Department of Cardiac Sciences, University of Calgary, Libin Cardiovascular Institute of Alberta, Alberta, Canada.
Circ Heart Fail. 2012 May 1;5(3):349-56. doi: 10.1161/CIRCHEARTFAILURE.111.965889. Epub 2012 Apr 16.
Experimental cell therapy attenuates maladaptive cardiac remodeling and improves heart function. Paracrine mechanisms have been proposed. The effect of cell therapy on post infarction cardiac fibroblast and extracellular matrix (ECM) regulation was examined.
Vascular smooth muscle cells (VSMC) were injected into the border zone of subacute infarcted syngeneic Fischer rat hearts and compared with medium-injected controls. Twelve weeks post injection, cell-treated hearts showed preserved ECM content and attenuated structural chamber remodeling. Myofibroblast activation (α-smooth muscle actin expression) was decreased significantly, while basic fibroblast growth factor (bFGF) expression, a known inhibitor of transforming growth factor β-1-induced fibroblast differentiation, was increased.

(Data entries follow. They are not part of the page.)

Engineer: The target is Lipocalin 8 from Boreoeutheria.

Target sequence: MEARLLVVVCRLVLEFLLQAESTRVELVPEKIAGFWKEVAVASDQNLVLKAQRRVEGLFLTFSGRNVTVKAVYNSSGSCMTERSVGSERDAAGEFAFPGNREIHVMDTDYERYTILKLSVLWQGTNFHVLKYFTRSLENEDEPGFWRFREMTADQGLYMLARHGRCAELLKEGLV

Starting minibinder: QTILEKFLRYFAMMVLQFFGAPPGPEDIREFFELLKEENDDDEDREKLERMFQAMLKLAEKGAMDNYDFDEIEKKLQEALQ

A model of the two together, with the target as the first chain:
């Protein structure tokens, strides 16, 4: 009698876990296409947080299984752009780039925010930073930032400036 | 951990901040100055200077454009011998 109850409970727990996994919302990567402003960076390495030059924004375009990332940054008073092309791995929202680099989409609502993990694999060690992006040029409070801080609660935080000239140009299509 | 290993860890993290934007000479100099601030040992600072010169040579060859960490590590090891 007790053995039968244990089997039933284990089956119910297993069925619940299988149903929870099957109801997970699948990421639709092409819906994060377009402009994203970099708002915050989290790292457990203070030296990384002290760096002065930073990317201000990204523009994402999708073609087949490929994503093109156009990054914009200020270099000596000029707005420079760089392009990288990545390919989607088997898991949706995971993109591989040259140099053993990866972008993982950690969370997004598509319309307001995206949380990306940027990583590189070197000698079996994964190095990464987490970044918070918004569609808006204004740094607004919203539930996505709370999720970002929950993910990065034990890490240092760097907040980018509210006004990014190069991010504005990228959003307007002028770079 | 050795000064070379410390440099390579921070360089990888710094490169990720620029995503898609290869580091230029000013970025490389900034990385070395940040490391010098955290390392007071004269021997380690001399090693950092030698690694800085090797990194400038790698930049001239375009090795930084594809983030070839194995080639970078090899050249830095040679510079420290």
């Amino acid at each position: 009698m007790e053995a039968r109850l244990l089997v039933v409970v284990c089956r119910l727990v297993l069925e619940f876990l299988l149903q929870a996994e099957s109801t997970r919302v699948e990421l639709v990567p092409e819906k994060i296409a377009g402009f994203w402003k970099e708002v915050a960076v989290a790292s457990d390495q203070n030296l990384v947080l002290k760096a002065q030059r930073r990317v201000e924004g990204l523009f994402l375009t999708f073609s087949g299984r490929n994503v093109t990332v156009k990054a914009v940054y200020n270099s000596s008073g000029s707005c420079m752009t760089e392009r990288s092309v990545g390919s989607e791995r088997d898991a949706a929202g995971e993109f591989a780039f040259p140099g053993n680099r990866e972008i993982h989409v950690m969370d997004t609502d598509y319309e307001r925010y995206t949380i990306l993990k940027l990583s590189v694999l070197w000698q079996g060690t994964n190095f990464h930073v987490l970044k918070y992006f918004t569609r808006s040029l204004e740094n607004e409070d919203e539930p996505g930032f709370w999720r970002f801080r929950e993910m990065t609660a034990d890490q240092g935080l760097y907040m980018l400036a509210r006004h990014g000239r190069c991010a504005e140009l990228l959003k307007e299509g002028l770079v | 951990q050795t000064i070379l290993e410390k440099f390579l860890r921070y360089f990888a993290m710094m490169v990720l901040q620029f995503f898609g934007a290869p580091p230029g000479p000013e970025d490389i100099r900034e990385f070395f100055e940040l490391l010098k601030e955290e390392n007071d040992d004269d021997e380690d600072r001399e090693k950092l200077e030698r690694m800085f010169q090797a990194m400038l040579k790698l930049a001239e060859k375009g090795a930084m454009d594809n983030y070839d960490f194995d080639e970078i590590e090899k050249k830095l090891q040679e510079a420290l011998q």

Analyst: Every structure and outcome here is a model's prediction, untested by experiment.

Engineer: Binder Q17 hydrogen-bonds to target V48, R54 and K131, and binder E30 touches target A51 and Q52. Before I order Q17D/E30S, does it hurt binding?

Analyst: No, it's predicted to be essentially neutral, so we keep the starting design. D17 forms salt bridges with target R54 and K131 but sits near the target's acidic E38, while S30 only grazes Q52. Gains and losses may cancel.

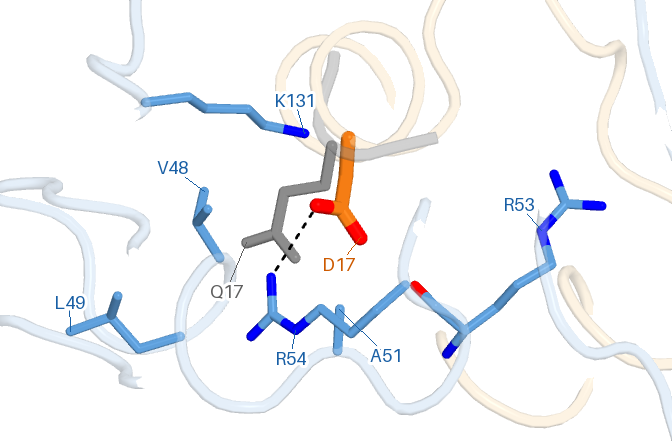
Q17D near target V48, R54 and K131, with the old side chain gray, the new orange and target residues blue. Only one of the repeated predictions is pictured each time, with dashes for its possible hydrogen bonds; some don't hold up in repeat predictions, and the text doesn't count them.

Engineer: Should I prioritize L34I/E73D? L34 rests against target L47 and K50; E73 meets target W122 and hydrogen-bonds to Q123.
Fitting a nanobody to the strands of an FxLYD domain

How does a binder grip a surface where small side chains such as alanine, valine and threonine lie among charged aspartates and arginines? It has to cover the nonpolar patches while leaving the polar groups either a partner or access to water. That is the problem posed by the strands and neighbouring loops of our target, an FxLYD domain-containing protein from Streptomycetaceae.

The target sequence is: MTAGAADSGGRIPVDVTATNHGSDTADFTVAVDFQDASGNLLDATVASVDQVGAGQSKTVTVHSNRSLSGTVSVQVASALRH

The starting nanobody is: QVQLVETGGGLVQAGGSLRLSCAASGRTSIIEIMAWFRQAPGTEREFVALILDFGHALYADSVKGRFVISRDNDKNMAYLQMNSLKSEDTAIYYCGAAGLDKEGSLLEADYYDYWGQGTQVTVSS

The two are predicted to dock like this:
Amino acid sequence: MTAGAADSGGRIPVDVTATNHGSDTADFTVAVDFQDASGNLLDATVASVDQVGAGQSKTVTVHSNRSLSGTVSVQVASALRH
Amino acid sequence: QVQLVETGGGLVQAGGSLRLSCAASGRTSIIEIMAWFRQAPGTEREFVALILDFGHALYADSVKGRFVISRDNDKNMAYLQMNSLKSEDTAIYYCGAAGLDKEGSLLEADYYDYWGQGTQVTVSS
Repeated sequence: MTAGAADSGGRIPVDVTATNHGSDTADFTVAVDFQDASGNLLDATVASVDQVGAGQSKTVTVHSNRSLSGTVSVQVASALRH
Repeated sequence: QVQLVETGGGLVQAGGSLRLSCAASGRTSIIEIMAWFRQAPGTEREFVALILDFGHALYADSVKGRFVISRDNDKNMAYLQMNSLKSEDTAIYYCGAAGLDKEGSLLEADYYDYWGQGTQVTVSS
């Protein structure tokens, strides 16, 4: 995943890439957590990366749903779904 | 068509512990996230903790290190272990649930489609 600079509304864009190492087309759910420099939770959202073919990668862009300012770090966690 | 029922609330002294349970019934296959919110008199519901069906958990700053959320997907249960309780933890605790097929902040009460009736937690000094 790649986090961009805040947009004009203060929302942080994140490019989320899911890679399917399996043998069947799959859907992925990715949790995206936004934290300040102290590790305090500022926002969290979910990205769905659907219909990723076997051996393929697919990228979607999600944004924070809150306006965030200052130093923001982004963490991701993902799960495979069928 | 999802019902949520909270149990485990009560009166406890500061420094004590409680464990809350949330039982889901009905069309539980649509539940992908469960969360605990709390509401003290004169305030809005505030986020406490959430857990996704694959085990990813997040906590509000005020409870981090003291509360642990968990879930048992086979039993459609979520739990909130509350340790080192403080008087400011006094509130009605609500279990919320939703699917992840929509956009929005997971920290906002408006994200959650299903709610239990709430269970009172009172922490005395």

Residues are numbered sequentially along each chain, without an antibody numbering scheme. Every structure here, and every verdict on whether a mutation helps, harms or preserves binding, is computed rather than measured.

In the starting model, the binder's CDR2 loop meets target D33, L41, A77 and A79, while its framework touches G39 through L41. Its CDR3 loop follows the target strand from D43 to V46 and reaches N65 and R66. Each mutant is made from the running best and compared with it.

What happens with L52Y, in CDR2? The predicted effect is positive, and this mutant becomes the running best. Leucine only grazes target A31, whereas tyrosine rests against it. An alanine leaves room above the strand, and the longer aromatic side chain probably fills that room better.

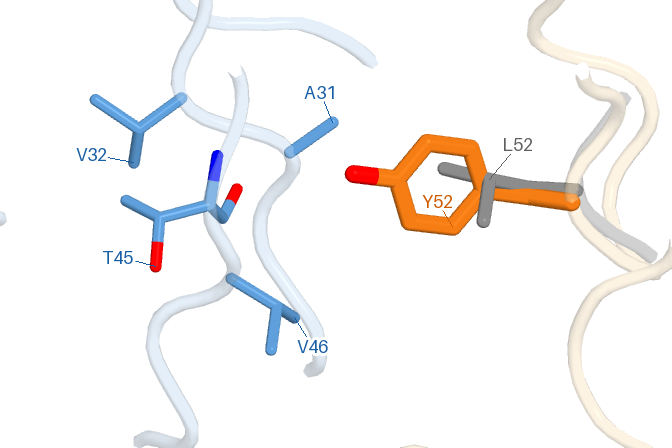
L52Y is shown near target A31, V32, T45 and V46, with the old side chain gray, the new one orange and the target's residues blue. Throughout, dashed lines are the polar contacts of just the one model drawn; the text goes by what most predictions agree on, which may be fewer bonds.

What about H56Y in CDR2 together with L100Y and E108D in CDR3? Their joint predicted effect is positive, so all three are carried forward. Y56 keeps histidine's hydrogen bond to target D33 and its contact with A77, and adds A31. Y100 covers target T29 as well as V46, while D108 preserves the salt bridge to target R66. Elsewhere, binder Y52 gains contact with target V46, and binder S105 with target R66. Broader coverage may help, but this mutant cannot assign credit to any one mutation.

Matrix metalloproteinase-2 expression and activation by gelatin zymography was unchanged between groups, while its endogenous inhibitor, tissue inhibitors of matrix metalloproteinase (TIMP)-2, showed both increased expression and enhanced inhibitory capacity in cell-treated hearts. To define paracrine mechanisms, in vitro effects of VSMC conditioned media on myofibroblast activation were assessed by 3-D collagen gel contraction assay. VSMC conditioned media significantly inhibited collagen contraction, while a specific bFGF inhibitor abolished this paracrine response. TIMP-2 induced collagen contraction, but the effect was suppressed in the presence of bFGF.
Extracellular matrix dysregulation post myocardial infarction is improved by cell therapy. These data suggest that cell transplantation attenuates myofibroblast activation and subsequent maladaptive structural chamber remodeling through paracrine mechanisms involving bFGF and TIMP-2.
实验性细胞疗法可减轻适应性不良的心脏重构并改善心脏功能。已提出旁分泌机制。研究了细胞疗法对梗死后心脏成纤维细胞和细胞外基质(ECM)调节的影响。
将血管平滑肌细胞(VSMC)注射到亚急性梗死的同种异体费希尔大鼠心脏的边缘区,并与注射培养基的对照组进行比较。注射后 12 周,细胞处理的心脏显示 ECM 含量保持不变,结构室重构减弱。肌成纤维细胞激活(α-平滑肌肌动蛋白表达)明显降低,而碱性成纤维细胞生长因子(bFGF)表达增加,bFGF 是转化生长因子 β-1 诱导成纤维细胞分化的已知抑制剂。明胶酶谱法显示基质金属蛋白酶-2(MMP-2)的表达和活化在两组之间没有变化,而其内源性抑制剂基质金属蛋白酶组织抑制剂(TIMP)-2在细胞处理的心脏中表现出增加的表达和增强的抑制能力。为了定义旁分泌机制,通过 3-D 胶原凝胶收缩测定评估了 VSMC 条件培养基对肌成纤维细胞激活的体外作用。VSMC 条件培养基显著抑制胶原收缩,而特异性 bFGF 抑制剂则消除了这种旁分泌反应。TIMP-2 诱导胶原收缩,但在存在 bFGF 的情况下,该作用受到抑制。
心肌梗死后细胞外基质失调得到改善。这些数据表明,细胞移植通过涉及 bFGF 和 TIMP-2 的旁分泌机制来减轻肌成纤维细胞的激活和随后的适应性不良的结构室重构。